**YOUR OBJECTIVE:** Give only the number of lines in the records that include the string "Repeated".

....

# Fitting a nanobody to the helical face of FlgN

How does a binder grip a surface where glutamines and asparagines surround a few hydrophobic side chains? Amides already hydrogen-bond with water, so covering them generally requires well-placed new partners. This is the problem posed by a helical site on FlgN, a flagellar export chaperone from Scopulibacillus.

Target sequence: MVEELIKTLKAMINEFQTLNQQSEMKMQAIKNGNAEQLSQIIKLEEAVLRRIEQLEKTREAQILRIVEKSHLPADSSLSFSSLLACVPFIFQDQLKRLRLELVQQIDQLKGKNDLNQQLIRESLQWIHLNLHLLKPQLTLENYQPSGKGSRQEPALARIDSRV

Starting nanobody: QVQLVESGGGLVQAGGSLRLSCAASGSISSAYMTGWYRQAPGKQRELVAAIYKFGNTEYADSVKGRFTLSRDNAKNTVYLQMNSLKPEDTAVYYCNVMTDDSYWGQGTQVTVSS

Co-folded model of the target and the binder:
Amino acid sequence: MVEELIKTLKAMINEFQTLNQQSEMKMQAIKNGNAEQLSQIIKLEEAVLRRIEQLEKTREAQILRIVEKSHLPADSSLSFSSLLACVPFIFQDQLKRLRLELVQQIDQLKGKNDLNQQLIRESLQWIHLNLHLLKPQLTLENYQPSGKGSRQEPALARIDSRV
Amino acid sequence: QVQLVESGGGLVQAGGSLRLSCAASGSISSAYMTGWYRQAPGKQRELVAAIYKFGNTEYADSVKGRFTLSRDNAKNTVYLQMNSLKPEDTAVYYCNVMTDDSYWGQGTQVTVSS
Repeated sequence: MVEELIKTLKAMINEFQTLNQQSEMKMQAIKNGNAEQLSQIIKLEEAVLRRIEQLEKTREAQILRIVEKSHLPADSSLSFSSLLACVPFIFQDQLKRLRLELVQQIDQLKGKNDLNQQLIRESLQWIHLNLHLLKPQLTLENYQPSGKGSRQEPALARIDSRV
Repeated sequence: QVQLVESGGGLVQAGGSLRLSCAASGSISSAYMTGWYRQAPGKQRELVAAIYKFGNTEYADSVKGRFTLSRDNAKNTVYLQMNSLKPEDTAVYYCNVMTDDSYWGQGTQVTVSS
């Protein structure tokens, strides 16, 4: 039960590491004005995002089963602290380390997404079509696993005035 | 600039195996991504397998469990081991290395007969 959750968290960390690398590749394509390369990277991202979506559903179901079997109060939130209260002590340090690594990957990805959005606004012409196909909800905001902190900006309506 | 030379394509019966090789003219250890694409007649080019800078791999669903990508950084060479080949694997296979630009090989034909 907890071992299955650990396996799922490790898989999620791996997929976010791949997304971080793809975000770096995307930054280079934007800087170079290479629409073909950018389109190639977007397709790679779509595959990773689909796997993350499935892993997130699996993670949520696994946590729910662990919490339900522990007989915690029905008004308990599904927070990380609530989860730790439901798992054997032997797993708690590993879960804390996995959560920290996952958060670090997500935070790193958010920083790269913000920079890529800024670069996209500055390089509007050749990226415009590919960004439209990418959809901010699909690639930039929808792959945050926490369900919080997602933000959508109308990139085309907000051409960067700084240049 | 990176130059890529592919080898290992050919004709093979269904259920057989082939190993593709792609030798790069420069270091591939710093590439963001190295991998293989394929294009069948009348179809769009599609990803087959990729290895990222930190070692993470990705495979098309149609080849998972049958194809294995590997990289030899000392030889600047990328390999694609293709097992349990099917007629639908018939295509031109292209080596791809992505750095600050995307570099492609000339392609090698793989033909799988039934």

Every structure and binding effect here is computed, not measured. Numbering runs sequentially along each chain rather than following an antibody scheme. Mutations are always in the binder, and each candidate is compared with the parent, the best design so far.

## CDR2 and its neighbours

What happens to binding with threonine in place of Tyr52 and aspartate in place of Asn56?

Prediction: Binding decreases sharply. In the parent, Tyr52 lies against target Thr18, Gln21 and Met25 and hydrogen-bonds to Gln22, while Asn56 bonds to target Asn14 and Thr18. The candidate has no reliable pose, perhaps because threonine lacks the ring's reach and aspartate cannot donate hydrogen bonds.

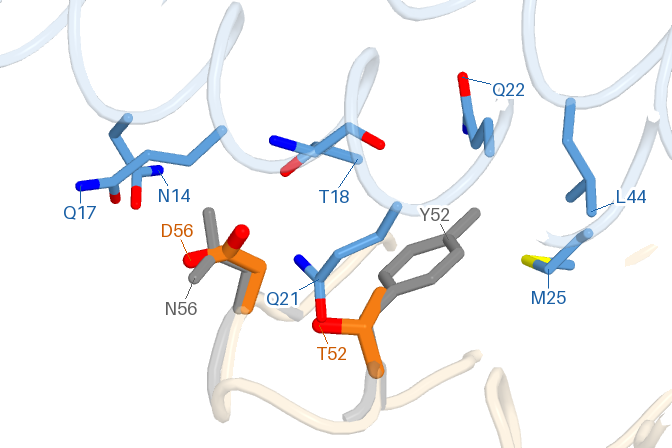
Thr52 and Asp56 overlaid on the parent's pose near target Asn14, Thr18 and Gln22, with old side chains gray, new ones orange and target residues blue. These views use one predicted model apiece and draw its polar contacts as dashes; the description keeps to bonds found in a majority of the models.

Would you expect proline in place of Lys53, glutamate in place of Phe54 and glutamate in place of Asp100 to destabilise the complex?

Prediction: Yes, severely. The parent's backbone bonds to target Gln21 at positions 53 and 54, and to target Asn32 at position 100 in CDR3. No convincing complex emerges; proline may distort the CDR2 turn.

....

**COMPLETED TASK:** 2